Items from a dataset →

=-=-=-=-=

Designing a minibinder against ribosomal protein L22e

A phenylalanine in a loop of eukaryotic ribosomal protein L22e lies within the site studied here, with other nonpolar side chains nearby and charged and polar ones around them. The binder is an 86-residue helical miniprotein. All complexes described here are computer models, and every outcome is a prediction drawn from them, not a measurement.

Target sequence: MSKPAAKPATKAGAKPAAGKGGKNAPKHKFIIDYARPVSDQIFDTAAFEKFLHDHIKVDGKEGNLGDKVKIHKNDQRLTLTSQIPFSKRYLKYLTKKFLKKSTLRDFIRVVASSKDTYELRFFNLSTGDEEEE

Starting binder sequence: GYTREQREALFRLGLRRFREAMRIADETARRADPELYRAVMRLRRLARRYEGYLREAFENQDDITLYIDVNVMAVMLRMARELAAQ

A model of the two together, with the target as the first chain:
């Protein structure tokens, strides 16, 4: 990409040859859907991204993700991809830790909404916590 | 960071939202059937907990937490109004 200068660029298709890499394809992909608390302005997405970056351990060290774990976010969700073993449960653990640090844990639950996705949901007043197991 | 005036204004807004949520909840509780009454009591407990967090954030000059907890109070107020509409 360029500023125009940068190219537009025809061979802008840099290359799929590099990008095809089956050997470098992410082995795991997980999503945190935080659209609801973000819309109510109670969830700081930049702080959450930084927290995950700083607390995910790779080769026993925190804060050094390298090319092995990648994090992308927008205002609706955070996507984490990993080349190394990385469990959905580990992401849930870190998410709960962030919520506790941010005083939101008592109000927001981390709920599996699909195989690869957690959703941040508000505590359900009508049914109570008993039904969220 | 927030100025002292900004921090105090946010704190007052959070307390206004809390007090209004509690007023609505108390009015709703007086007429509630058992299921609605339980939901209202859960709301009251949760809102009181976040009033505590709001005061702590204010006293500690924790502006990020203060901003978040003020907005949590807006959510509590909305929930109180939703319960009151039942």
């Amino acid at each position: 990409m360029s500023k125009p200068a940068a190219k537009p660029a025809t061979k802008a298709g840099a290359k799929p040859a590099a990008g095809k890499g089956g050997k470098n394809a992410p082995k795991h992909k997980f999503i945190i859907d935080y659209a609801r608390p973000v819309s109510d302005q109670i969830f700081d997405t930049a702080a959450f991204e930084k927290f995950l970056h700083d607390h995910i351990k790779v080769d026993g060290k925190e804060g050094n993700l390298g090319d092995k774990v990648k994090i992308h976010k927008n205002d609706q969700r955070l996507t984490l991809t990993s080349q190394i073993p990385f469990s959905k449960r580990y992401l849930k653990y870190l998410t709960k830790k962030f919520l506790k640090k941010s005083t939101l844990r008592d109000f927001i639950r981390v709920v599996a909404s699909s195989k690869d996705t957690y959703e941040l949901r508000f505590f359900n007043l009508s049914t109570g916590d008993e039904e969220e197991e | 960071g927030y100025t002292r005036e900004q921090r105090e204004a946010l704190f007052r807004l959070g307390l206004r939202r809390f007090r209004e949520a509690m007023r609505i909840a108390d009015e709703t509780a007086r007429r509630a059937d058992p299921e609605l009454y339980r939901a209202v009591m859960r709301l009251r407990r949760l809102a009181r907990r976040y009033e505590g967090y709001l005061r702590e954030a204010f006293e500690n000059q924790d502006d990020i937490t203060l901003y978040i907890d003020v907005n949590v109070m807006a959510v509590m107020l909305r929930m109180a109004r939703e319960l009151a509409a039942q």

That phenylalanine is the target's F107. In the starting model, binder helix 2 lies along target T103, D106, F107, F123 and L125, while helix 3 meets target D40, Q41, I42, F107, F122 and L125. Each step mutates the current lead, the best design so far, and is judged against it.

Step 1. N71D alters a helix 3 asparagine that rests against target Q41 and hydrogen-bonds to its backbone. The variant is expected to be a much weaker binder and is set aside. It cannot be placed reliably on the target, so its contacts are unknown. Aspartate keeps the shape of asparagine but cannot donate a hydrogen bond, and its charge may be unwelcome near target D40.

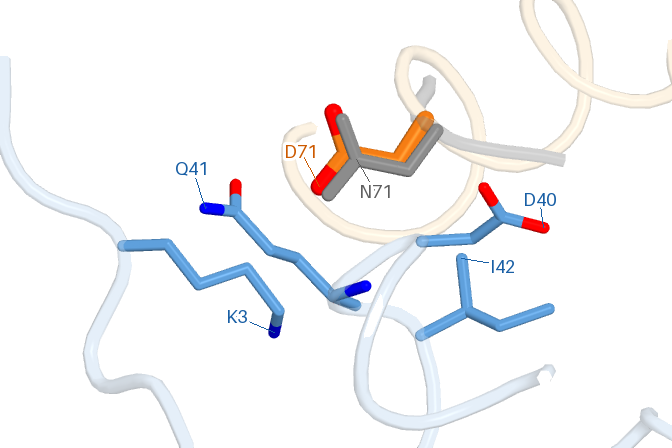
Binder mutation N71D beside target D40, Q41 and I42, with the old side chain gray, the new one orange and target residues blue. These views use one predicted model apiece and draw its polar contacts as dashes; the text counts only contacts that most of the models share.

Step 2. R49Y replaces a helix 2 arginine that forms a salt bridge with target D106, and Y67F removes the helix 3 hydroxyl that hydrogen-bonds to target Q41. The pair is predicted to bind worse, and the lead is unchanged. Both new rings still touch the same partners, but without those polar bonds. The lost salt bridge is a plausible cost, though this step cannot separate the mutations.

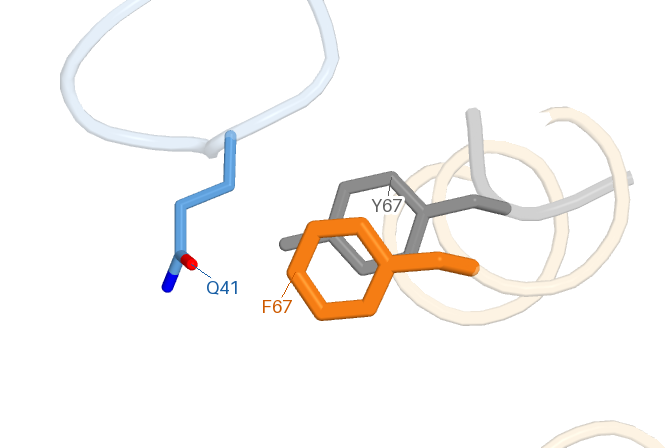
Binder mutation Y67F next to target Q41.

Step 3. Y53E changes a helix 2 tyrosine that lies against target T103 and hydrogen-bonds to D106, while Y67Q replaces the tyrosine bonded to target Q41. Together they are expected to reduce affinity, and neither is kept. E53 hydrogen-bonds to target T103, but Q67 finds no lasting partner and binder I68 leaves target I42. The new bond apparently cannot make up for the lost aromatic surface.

=-=-=-=-=

TASK DESCRIPTION →
Leaving out any pictures, write the records above out exactly as they are.

REPLY →
Designing a minibinder against ribosomal protein L22e

A phenylalanine in a loop of eukaryotic ribosomal protein L22e lies within the site studied here, with other nonpolar side chains nearby and charged and polar ones around them. The binder is an 86-residue helical miniprotein. All complexes described here are computer models, and every outcome is a prediction drawn from them, not a measurement.

Target sequence: MSKPAAKPATKAGAKPAAGKGGKNAPKHKFIIDYARPVSDQIFDTAAFEKFLHDHIKVDGKEGNLGDKVKIHKNDQRLTLTSQIPFSKRYLKYLTKKFLKKSTLRDFIRVVASSKDTYELRFFNLSTGDEEEE

Starting binder sequence: GYTREQREALFRLGLRRFREAMRIADETARRADPELYRAVMRLRRLARRYEGYLREAFENQDDITLYIDVNVMAVMLRMARELAAQ

A model of the two together, with the target as the first chain:
């Protein structure tokens, strides 16, 4: 990409040859859907991204993700991809830790909404916590 | 960071939202059937907990937490109004 200068660029298709890499394809992909608390302005997405970056351990060290774990976010969700073993449960653990640090844990639950996705949901007043197991 | 005036204004807004949520909840509780009454009591407990967090954030000059907890109070107020509409 360029500023125009940068190219537009025809061979802008840099290359799929590099990008095809089956050997470098992410082995795991997980999503945190935080659209609801973000819309109510109670969830700081930049702080959450930084927290995950700083607390995910790779080769026993925190804060050094390298090319092995990648994090992308927008205002609706955070996507984490990993080349190394990385469990959905580990992401849930870190998410709960962030919520506790941010005083939101008592109000927001981390709920599996699909195989690869957690959703941040508000505590359900009508049914109570008993039904969220 | 927030100025002292900004921090105090946010704190007052959070307390206004809390007090209004509690007023609505108390009015709703007086007429509630058992299921609605339980939901209202859960709301009251949760809102009181976040009033505590709001005061702590204010006293500690924790502006990020203060901003978040003020907005949590807006959510509590909305929930109180939703319960009151039942």
């Amino acid at each position: 990409m360029s500023k125009p200068a940068a190219k537009p660029a025809t061979k802008a298709g840099a290359k799929p040859a590099a990008g095809k890499g089956g050997k470098n394809a992410p082995k795991h992909k997980f999503i945190i859907d935080y659209a609801r608390p973000v819309s109510d302005q109670i969830f700081d997405t930049a702080a959450f991204e930084k927290f995950l970056h700083d607390h995910i351990k790779v080769d026993g060290k925190e804060g050094n993700l390298g090319d092995k774990v990648k994090i992308h976010k927008n205002d609706q969700r955070l996507t984490l991809t990993s080349q190394i073993p990385f469990s959905k449960r580990y992401l849930k653990y870190l998410t709960k830790k962030f919520l506790k640090k941010s005083t939101l844990r008592d109000f927001i639950r981390v709920v599996a909404s699909s195989k690869d996705t957690y959703e941040l949901r508000f505590f359900n007043l009508s049914t109570g916590d008993e039904e969220e197991e | 960071g927030y100025t002292r005036e900004q921090r105090e204004a946010l704190f007052r807004l959070g307390l206004r939202r809390f007090r209004e949520a509690m007023r609505i909840a108390d009015e709703t509780a007086r007429r509630a059937d058992p299921e609605l009454y339980r939901a209202v009591m859960r709301l009251r407990r949760l809102a009181r907990r976040y009033e505590g967090y709001l005061r702590e954030a204010f006293e500690n000059q924790d502006d990020i937490t203060l901003y978040i907890d003020v907005n949590v109070m807006a959510v509590m107020l909305r929930m109180a109004r939703e319960l009151a509409a039942q």

That phenylalanine is the target's F107. In the starting model, binder helix 2 lies along target T103, D106, F107, F123 and L125, while helix 3 meets target D40, Q41, I42, F107, F122 and L125. Each step mutates the current lead, the best design so far, and is judged against it.

Step 1. N71D alters a helix 3 asparagine that rests against target Q41 and hydrogen-bonds to its backbone. The variant is expected to be a much weaker binder and is set aside. It cannot be placed reliably on the target, so its contacts are unknown. Aspartate keeps the shape of asparagine but cannot donate a hydrogen bond, and its charge may be unwelcome near target D40.

Binder mutation N71D beside target D40, Q41 and I42, with the old side chain gray, the new one orange and target residues blue. These views use one predicted model apiece and draw its polar contacts as dashes; the text counts only contacts that most of the models share.

Step 2. R49Y replaces a helix 2 arginine that forms a salt bridge with target D106, and Y67F removes the helix 3 hydroxyl that hydrogen-bonds to target Q41. The pair is predicted to bind worse, and the lead is unchanged. Both new rings still touch the same partners, but without those polar bonds. The lost salt bridge is a plausible cost, though this step cannot separate the mutations.

Binder mutation Y67F next to target Q41.

Step 3. Y53E changes a helix 2 tyrosine that lies against target T103 and hydrogen-bonds to D106, while Y67Q replaces the tyrosine bonded to target Q41. Together they are expected to reduce affinity, and neither is kept. E53 hydrogen-bonds to target T103, but Q67 finds no lasting partner and binder I68 leaves target I42. The new bond apparently cannot make up for the lost aromatic surface.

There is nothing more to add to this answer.